==== DATA FOR THIS EXERCISE ====
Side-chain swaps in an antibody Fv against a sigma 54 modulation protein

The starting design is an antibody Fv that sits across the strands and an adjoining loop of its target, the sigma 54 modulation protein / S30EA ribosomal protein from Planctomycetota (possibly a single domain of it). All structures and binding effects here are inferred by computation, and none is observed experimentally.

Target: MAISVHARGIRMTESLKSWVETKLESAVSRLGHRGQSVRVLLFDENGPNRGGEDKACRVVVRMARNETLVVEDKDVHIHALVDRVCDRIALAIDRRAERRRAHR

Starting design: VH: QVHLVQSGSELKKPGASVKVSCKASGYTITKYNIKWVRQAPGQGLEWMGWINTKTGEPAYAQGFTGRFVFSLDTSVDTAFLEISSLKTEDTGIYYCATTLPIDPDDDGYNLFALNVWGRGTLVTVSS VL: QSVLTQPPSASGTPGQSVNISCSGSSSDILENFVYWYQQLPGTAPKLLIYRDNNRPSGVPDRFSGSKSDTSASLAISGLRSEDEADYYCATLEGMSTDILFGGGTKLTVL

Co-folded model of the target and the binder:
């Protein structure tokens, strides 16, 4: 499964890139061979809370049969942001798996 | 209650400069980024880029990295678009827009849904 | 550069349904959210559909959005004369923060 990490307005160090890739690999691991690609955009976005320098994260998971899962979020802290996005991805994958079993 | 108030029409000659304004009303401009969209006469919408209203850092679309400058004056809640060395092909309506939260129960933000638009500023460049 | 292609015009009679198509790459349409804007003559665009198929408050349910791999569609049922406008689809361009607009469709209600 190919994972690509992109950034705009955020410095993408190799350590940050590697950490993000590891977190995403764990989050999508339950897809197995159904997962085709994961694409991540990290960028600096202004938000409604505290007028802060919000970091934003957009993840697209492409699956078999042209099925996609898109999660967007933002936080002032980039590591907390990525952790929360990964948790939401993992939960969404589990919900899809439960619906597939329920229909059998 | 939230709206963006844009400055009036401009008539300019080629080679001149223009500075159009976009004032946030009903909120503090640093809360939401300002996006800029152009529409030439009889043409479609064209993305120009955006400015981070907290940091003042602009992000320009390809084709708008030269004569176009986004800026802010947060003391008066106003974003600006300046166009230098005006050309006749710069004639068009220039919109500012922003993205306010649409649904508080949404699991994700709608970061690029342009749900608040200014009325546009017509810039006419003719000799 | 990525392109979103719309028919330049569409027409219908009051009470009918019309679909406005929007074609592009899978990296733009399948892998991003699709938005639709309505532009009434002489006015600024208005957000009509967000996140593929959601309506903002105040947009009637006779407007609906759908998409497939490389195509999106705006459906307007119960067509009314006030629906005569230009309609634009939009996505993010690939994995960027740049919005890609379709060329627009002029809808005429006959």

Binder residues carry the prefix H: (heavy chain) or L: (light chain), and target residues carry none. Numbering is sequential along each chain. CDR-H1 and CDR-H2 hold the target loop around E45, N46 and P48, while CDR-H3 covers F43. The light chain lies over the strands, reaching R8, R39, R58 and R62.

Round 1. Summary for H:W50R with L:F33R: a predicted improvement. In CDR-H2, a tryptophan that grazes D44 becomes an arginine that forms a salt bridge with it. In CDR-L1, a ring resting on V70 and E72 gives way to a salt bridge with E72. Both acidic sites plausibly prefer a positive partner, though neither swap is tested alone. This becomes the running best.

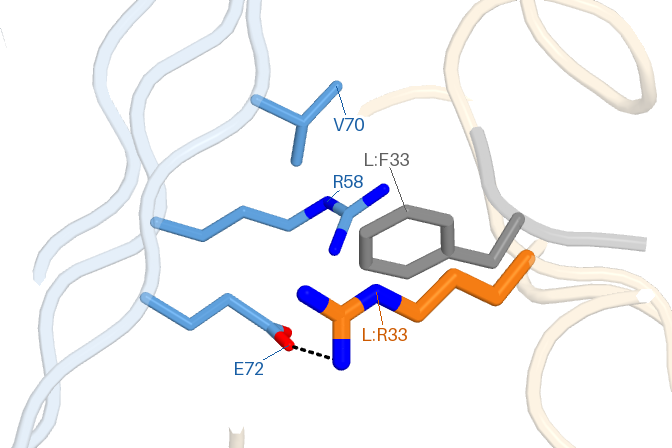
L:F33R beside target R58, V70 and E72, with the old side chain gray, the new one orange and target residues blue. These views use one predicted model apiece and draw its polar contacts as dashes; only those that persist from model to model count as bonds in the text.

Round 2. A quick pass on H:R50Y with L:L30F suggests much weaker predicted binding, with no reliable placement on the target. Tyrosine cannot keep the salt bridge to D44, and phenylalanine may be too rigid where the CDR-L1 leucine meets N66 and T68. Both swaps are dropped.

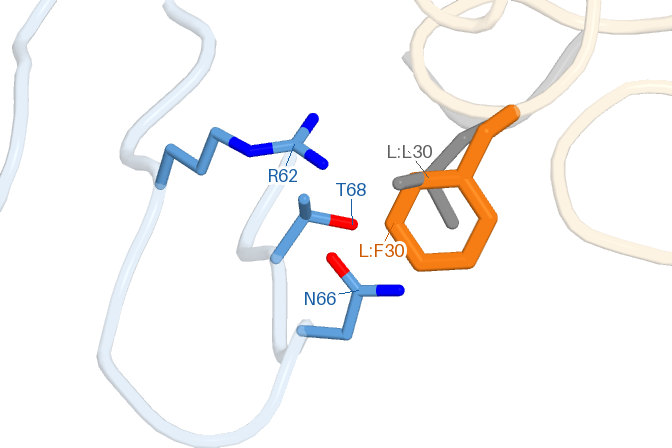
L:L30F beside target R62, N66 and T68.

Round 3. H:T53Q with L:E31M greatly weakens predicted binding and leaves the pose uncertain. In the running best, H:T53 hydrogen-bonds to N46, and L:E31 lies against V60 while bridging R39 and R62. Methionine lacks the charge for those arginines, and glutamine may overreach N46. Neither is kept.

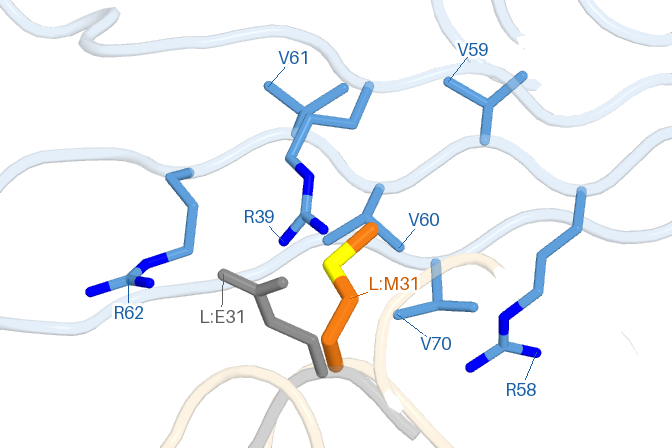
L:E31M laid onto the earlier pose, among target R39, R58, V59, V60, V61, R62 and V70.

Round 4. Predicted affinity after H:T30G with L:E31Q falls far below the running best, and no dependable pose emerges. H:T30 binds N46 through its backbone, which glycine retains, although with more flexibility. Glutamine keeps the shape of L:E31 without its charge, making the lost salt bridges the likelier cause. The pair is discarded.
====
Quote every entry exactly, with the pictures omitted.

Side-chain swaps in an antibody Fv against a sigma 54 modulation protein

The starting design is an antibody Fv that sits across the strands and an adjoining loop of its target, the sigma 54 modulation protein / S30EA ribosomal protein from Planctomycetota (possibly a single domain of it). All structures and binding effects here are inferred by computation, and none is observed experimentally.

Target: MAISVHARGIRMTESLKSWVETKLESAVSRLGHRGQSVRVLLFDENGPNRGGEDKACRVVVRMARNETLVVEDKDVHIHALVDRVCDRIALAIDRRAERRRAHR

Starting design: VH: QVHLVQSGSELKKPGASVKVSCKASGYTITKYNIKWVRQAPGQGLEWMGWINTKTGEPAYAQGFTGRFVFSLDTSVDTAFLEISSLKTEDTGIYYCATTLPIDPDDDGYNLFALNVWGRGTLVTVSS VL: QSVLTQPPSASGTPGQSVNISCSGSSSDILENFVYWYQQLPGTAPKLLIYRDNNRPSGVPDRFSGSKSDTSASLAISGLRSEDEADYYCATLEGMSTDILFGGGTKLTVL

Co-folded model of the target and the binder:
């Protein structure tokens, strides 16, 4: 499964890139061979809370049969942001798996 | 209650400069980024880029990295678009827009849904 | 550069349904959210559909959005004369923060 990490307005160090890739690999691991690609955009976005320098994260998971899962979020802290996005991805994958079993 | 108030029409000659304004009303401009969209006469919408209203850092679309400058004056809640060395092909309506939260129960933000638009500023460049 | 292609015009009679198509790459349409804007003559665009198929408050349910791999569609049922406008689809361009607009469709209600 190919994972690509992109950034705009955020410095993408190799350590940050590697950490993000590891977190995403764990989050999508339950897809197995159904997962085709994961694409991540990290960028600096202004938000409604505290007028802060919000970091934003957009993840697209492409699956078999042209099925996609898109999660967007933002936080002032980039590591907390990525952790929360990964948790939401993992939960969404589990919900899809439960619906597939329920229909059998 | 939230709206963006844009400055009036401009008539300019080629080679001149223009500075159009976009004032946030009903909120503090640093809360939401300002996006800029152009529409030439009889043409479609064209993305120009955006400015981070907290940091003042602009992000320009390809084709708008030269004569176009986004800026802010947060003391008066106003974003600006300046166009230098005006050309006749710069004639068009220039919109500012922003993205306010649409649904508080949404699991994700709608970061690029342009749900608040200014009325546009017509810039006419003719000799 | 990525392109979103719309028919330049569409027409219908009051009470009918019309679909406005929007074609592009899978990296733009399948892998991003699709938005639709309505532009009434002489006015600024208005957000009509967000996140593929959601309506903002105040947009009637006779407007609906759908998409497939490389195509999106705006459906307007119960067509009314006030629906005569230009309609634009939009996505993010690939994995960027740049919005890609379709060329627009002029809808005429006959």

Binder residues carry the prefix H: (heavy chain) or L: (light chain), and target residues carry none. Numbering is sequential along each chain. CDR-H1 and CDR-H2 hold the target loop around E45, N46 and P48, while CDR-H3 covers F43. The light chain lies over the strands, reaching R8, R39, R58 and R62.

Round 1. Summary for H:W50R with L:F33R: a predicted improvement. In CDR-H2, a tryptophan that grazes D44 becomes an arginine that forms a salt bridge with it. In CDR-L1, a ring resting on V70 and E72 gives way to a salt bridge with E72. Both acidic sites plausibly prefer a positive partner, though neither swap is tested alone. This becomes the running best.

L:F33R beside target R58, V70 and E72, with the old side chain gray, the new one orange and target residues blue. These views use one predicted model apiece and draw its polar contacts as dashes; only those that persist from model to model count as bonds in the text.

Round 2. A quick pass on H:R50Y with L:L30F suggests much weaker predicted binding, with no reliable placement on the target. Tyrosine cannot keep the salt bridge to D44, and phenylalanine may be too rigid where the CDR-L1 leucine meets N66 and T68. Both swaps are dropped.

L:L30F beside target R62, N66 and T68.

Round 3. H:T53Q with L:E31M greatly weakens predicted binding and leaves the pose uncertain. In the running best, H:T53 hydrogen-bonds to N46, and L:E31 lies against V60 while bridging R39 and R62. Methionine lacks the charge for those arginines, and glutamine may overreach N46. Neither is kept.

L:E31M laid onto the earlier pose, among target R39, R58, V59, V60, V61, R62 and V70.

Round 4. Predicted affinity after H:T30G with L:E31Q falls far below the running best, and no dependable pose emerges. H:T30 binds N46 through its backbone, which glycine retains, although with more flexibility. Glutamine keeps the shape of L:E31 without its charge, making the lost salt bridges the likelier cause. The pair is discarded.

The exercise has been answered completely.